The speed of the world’s renewable energy explosion following the prioritization of clean energy by a single global power proves that this dystopian timeline was far from inevitable. Absent Big Oil’s climate fraud, it is likely that the West could have achieved these clean energy milestones decades earlier, giving humanity more than enough time to transition off fossil fuels before we hit the apocalyptic tipping points we are currently hurtling toward. In other words, Big Oil’s lies did cause—or at the very least were a substantial factor in causing—the catastrophic climate harms we are experiencing today.
Of course, no historical counterfactual can be absolutely definitive. There are obviously many differences between the U.S. in the 1990s and China in the 2010s beyond the presence or absence of fossil fuel–funded campaigns of climate deception.
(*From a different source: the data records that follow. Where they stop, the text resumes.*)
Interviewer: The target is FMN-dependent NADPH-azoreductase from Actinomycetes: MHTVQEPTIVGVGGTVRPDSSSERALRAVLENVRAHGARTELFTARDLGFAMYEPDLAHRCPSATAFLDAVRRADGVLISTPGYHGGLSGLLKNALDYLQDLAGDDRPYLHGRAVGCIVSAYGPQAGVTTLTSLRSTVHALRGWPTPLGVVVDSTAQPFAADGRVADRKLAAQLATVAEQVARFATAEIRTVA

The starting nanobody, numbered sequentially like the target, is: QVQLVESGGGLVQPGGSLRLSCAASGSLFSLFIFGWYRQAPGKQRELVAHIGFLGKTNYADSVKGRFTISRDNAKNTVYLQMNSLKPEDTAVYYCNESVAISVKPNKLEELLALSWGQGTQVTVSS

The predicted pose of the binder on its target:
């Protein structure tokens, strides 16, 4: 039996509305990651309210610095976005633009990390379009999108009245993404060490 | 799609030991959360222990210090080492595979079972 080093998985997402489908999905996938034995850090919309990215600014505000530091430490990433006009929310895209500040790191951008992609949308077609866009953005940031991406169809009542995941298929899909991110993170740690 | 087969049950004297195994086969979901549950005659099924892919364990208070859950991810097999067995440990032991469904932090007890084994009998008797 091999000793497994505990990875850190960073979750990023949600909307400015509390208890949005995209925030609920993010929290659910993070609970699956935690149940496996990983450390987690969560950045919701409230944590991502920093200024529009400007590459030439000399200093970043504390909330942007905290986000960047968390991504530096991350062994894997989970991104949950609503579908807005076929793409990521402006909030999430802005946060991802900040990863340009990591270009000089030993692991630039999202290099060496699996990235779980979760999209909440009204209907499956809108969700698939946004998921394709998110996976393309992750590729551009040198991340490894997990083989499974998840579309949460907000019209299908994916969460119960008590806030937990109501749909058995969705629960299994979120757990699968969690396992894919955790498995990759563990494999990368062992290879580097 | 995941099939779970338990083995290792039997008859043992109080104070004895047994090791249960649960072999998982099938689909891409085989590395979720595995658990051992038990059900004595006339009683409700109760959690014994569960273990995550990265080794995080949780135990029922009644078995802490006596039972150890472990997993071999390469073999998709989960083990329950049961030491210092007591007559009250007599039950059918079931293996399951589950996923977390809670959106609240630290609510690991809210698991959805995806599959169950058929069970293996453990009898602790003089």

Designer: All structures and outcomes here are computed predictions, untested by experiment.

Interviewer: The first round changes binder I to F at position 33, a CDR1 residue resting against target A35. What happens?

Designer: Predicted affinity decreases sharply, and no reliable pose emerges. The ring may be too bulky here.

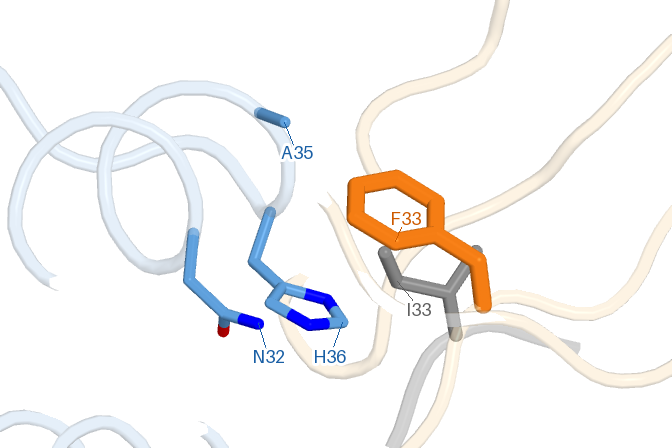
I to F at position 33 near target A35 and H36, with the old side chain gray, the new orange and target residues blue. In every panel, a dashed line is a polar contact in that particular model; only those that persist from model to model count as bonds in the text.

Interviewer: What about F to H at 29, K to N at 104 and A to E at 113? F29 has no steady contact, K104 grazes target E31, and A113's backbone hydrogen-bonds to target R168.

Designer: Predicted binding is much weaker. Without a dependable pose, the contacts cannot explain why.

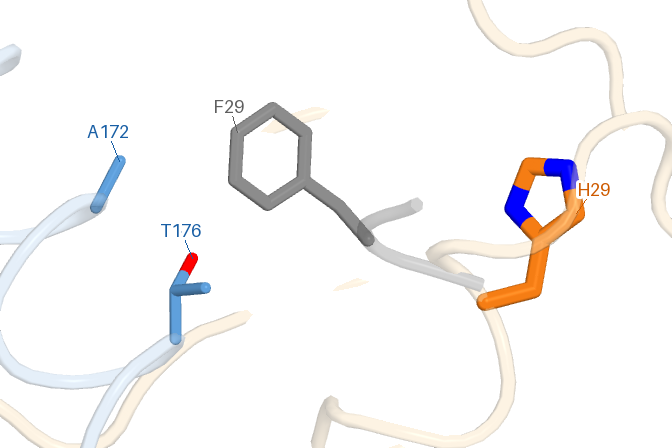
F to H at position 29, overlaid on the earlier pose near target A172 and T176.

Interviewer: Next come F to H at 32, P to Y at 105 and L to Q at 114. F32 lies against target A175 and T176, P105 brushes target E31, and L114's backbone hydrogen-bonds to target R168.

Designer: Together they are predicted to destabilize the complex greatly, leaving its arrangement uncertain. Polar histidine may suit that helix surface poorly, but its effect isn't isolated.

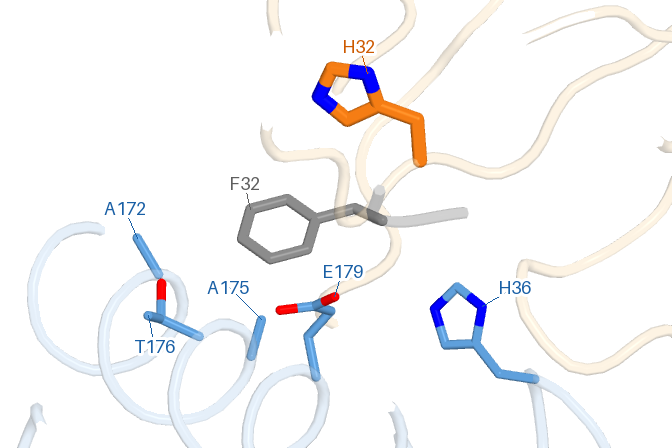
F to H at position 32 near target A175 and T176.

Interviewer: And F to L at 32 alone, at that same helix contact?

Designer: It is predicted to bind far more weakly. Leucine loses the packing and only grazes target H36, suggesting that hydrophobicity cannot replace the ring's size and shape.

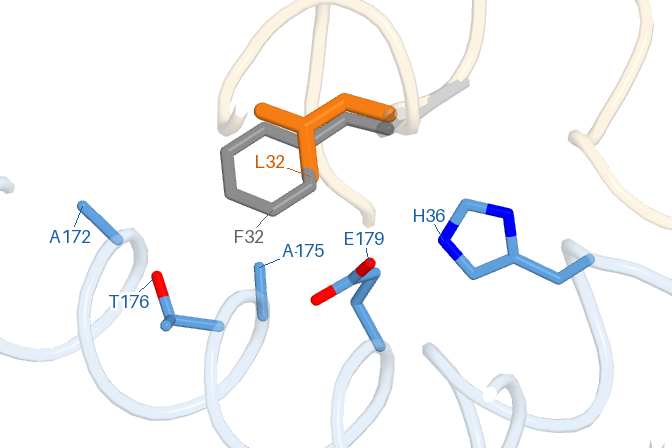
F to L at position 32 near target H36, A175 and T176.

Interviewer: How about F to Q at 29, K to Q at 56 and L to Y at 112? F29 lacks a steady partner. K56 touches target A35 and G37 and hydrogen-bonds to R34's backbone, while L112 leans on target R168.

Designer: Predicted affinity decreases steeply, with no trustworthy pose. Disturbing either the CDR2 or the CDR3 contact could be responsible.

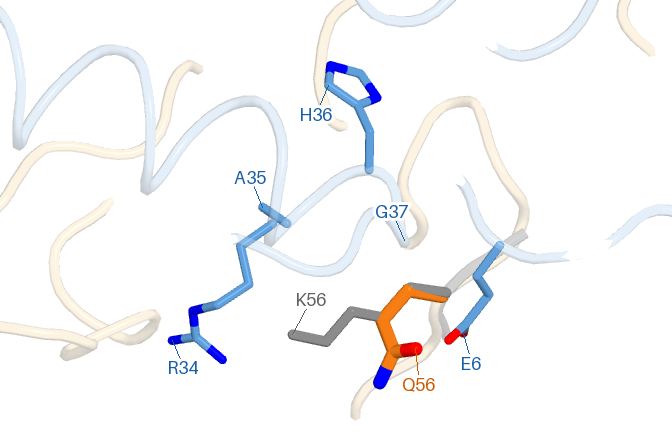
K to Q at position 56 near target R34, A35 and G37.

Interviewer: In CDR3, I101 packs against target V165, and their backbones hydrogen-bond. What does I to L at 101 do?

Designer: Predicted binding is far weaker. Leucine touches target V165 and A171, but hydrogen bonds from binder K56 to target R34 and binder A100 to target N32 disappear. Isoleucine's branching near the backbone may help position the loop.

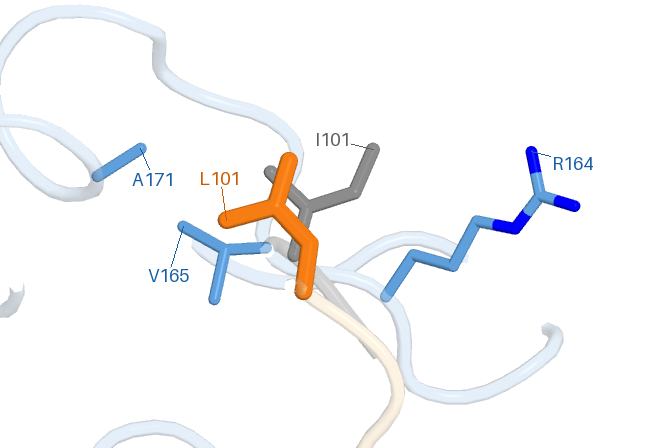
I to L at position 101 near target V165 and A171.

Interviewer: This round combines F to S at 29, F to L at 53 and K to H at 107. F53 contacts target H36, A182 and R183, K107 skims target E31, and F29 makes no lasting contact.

But none of these differences strongly cut against the causation analysis. For example, you could argue that China, with its system of state control, could direct resources toward clean energy in a way the U.S. never could have. But the U.S. can clearly marshal vast resources for its priorities (think of the interstate highway system, the Apollo program, or the development of AI data centers) and had far more resources to marshal; in 2010, when China began its renewables buildout, its gross domestic product was just over one third that of the U.S.
You could also argue that it’s just not possible to compare what might have happened in the democratic U.S. to what did occur in the single-party autocracy of China. But the evidence does not indicate that a more democratic China, kept free of Big Oil’s propaganda, would have been less supportive of a clean energy buildout. Indeed, peer-reviewed national survey data on public demand for climate action finds that while the U.S. ranks at the bottom of the international list, China—the country that Western Big Oil companies have had the least ability to influence—is right up at the top, with 97 percent supporting demands for greater political action on climate.
I don’t know whether this argument will ever be used in a court of law. But every time you hear a piece of good news about the explosive growth of clean energy, it’s worth remembering that the benchmark in question likely could have been met in 2005, rather than 2025, if not for Big Oil’s climate deception. Every time you hear bad news about another catastrophic wildfire, drought, heat wave, or storm, or the nightmarish arrival of another cataclysmic climate tipping point, remember that we could have had 20 more years to address this crisis had Big Oil not stopped the West from taking earlier action.
Fossil fuel companies, in order to maintain their garish profits—and Big Oil executives, in order to buy their fourth homes and private jets and, increasingly, luxury bunkers—knowingly stole humanity’s best chance to address climate change on a timeline that would have averted apocalypse. It’s the most despicable crime in the history of our species. Hopefully human civilization can survive long enough for some measure of justice to be exacted against the scoundrels responsible.